= YOUR ASSIGNMENT =
Write out, from the entries below, exactly the lines that run between the lines holding "Each design below" and "Close-up of serine", inclusive, and stop there.

= SOURCE RECORDS =

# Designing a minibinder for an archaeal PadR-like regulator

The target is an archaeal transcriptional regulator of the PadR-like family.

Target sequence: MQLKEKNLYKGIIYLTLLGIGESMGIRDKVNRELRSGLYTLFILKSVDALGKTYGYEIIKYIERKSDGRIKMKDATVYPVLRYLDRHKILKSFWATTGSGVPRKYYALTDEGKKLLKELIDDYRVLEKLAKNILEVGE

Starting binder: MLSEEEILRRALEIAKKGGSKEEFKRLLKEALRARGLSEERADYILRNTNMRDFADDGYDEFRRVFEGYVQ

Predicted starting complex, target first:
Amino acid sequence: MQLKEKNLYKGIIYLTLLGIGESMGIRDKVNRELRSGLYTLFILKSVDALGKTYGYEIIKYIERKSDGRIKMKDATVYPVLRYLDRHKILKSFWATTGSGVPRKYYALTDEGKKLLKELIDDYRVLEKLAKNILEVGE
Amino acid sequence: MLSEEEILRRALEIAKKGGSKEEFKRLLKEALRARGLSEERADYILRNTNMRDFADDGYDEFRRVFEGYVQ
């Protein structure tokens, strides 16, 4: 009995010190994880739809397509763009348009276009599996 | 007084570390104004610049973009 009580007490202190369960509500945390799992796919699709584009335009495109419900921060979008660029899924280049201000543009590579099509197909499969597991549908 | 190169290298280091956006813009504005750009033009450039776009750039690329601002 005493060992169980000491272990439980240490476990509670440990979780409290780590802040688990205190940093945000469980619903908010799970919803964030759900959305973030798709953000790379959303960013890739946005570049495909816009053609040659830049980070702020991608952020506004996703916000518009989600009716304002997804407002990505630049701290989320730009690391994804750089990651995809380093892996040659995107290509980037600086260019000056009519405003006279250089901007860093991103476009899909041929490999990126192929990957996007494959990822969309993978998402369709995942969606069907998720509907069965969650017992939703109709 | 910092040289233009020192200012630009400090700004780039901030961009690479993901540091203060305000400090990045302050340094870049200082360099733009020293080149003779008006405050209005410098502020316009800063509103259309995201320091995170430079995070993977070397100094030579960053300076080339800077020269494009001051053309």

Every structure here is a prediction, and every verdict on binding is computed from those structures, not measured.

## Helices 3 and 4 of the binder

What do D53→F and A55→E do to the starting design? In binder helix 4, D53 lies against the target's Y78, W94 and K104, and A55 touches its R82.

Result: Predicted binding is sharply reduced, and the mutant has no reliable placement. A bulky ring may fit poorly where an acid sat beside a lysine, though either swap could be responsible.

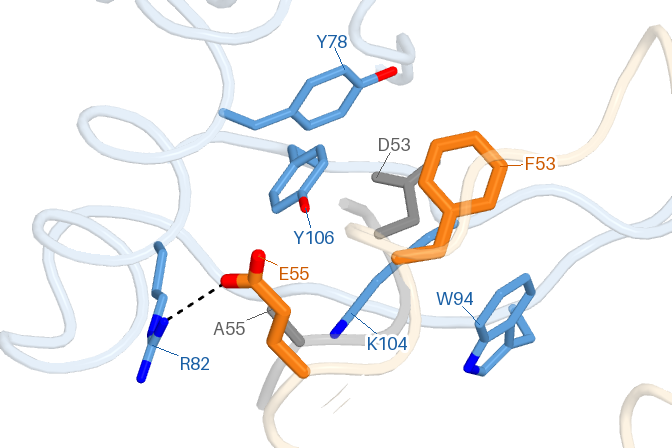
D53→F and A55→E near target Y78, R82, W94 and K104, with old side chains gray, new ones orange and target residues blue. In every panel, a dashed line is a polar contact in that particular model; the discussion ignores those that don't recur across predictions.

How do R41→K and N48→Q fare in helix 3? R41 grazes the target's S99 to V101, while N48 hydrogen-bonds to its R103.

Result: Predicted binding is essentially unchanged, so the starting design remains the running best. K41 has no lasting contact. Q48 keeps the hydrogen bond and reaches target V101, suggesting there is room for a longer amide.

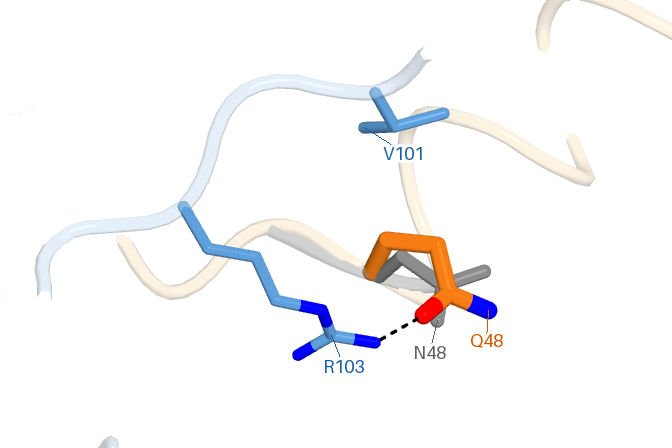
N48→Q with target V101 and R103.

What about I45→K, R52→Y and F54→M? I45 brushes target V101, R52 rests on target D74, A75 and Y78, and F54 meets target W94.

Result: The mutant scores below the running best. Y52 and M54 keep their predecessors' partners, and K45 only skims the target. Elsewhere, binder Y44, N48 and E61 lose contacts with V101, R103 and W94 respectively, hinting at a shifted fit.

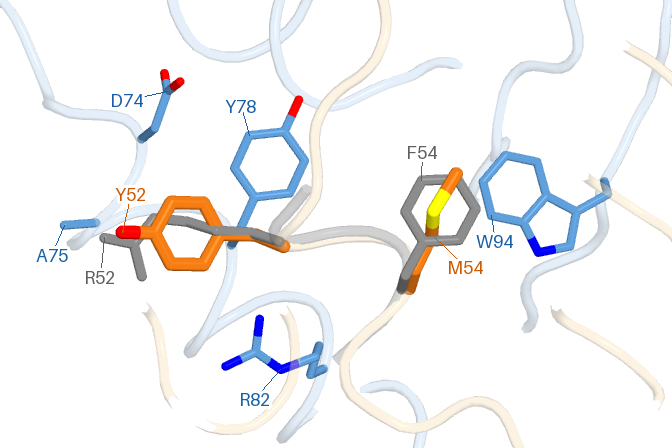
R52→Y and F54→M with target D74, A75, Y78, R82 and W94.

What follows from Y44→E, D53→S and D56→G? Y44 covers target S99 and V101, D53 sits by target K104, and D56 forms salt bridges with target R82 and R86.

* * *

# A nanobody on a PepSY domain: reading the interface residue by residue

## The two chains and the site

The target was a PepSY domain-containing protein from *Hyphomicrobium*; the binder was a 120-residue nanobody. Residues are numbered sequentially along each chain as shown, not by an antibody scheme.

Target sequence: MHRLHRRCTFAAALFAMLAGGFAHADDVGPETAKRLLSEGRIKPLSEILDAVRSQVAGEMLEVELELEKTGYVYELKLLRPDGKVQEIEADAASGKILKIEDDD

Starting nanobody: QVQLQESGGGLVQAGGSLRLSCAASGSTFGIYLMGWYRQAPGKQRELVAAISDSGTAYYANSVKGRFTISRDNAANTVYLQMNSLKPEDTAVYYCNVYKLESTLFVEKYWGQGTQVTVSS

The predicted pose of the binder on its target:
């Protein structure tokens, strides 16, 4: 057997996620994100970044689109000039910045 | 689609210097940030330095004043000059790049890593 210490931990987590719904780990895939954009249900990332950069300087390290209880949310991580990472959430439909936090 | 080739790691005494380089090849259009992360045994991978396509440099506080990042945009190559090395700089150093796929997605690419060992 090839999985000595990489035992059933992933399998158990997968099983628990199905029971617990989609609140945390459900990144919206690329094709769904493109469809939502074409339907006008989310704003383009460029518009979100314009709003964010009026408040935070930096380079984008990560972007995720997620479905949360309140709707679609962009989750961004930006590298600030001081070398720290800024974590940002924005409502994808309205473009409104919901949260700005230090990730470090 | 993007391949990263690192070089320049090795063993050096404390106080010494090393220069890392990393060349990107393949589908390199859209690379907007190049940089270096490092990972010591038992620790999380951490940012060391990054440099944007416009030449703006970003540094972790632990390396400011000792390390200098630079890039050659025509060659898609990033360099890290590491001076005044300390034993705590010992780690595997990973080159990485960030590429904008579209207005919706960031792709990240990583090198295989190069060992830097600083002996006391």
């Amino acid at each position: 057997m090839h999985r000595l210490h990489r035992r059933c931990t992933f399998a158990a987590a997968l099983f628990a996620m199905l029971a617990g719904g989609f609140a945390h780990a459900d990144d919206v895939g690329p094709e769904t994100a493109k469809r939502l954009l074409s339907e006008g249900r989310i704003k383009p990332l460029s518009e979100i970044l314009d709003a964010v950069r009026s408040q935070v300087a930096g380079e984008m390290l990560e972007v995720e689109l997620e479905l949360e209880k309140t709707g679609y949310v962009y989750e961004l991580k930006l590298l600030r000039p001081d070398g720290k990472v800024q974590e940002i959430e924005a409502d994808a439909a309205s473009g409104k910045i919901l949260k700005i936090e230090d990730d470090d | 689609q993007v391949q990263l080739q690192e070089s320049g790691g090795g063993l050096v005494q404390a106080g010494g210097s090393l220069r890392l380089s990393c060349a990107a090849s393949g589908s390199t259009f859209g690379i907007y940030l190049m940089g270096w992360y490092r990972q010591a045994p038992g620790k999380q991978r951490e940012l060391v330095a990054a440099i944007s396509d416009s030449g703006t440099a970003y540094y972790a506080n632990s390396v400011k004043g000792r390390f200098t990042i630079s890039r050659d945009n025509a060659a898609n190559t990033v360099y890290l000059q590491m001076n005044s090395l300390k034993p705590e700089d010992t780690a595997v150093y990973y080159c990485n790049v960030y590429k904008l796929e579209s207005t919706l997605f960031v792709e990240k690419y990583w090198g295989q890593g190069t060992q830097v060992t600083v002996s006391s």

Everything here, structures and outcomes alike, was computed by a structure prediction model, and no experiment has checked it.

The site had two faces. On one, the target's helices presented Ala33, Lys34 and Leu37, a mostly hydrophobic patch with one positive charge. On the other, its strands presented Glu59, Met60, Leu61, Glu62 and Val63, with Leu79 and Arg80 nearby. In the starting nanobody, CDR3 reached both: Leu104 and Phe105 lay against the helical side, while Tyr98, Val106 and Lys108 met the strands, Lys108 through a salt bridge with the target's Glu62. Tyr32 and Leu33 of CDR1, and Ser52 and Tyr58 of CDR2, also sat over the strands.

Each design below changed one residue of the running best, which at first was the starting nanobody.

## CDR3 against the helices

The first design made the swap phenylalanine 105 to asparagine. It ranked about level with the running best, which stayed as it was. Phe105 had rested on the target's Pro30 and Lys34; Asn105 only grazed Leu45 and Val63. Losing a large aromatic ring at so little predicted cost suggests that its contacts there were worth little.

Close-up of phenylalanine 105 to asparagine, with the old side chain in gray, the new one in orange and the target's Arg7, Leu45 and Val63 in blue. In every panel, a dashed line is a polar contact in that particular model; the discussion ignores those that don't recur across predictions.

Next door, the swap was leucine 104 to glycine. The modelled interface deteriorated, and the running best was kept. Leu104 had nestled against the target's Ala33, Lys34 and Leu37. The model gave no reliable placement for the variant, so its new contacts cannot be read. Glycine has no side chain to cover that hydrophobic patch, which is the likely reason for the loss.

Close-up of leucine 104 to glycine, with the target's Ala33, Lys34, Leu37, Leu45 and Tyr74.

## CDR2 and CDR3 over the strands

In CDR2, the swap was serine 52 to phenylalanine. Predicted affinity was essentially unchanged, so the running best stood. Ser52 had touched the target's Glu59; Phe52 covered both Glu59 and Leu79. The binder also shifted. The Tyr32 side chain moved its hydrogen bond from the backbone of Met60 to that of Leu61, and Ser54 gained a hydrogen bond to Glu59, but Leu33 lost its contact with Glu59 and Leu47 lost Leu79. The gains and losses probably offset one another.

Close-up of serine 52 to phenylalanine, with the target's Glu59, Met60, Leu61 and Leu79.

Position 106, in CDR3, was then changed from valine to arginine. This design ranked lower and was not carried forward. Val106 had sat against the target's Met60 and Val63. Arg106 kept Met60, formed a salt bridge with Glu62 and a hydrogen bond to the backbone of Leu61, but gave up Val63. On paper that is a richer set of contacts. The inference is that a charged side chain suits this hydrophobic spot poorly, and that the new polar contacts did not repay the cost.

= ANSWER TO THIS EXERCISE =
Each design below changed one residue of the running best, which at first was the starting nanobody.

## CDR3 against the helices

The first design made the swap phenylalanine 105 to asparagine. It ranked about level with the running best, which stayed as it was. Phe105 had rested on the target's Pro30 and Lys34; Asn105 only grazed Leu45 and Val63. Losing a large aromatic ring at so little predicted cost suggests that its contacts there were worth little.

Close-up of phenylalanine 105 to asparagine, with the old side chain in gray, the new one in orange and the target's Arg7, Leu45 and Val63 in blue. In every panel, a dashed line is a polar contact in that particular model; the discussion ignores those that don't recur across predictions.

Next door, the swap was leucine 104 to glycine. The modelled interface deteriorated, and the running best was kept. Leu104 had nestled against the target's Ala33, Lys34 and Leu37. The model gave no reliable placement for the variant, so its new contacts cannot be read. Glycine has no side chain to cover that hydrophobic patch, which is the likely reason for the loss.

Close-up of leucine 104 to glycine, with the target's Ala33, Lys34, Leu37, Leu45 and Tyr74.

## CDR2 and CDR3 over the strands

In CDR2, the swap was serine 52 to phenylalanine. Predicted affinity was essentially unchanged, so the running best stood. Ser52 had touched the target's Glu59; Phe52 covered both Glu59 and Leu79. The binder also shifted. The Tyr32 side chain moved its hydrogen bond from the backbone of Met60 to that of Leu61, and Ser54 gained a hydrogen bond to Glu59, but Leu33 lost its contact with Glu59 and Leu47 lost Leu79. The gains and losses probably offset one another.

Close-up of serine 52 to phenylalanine, with the target's Glu59, Met60, Leu61 and Leu79.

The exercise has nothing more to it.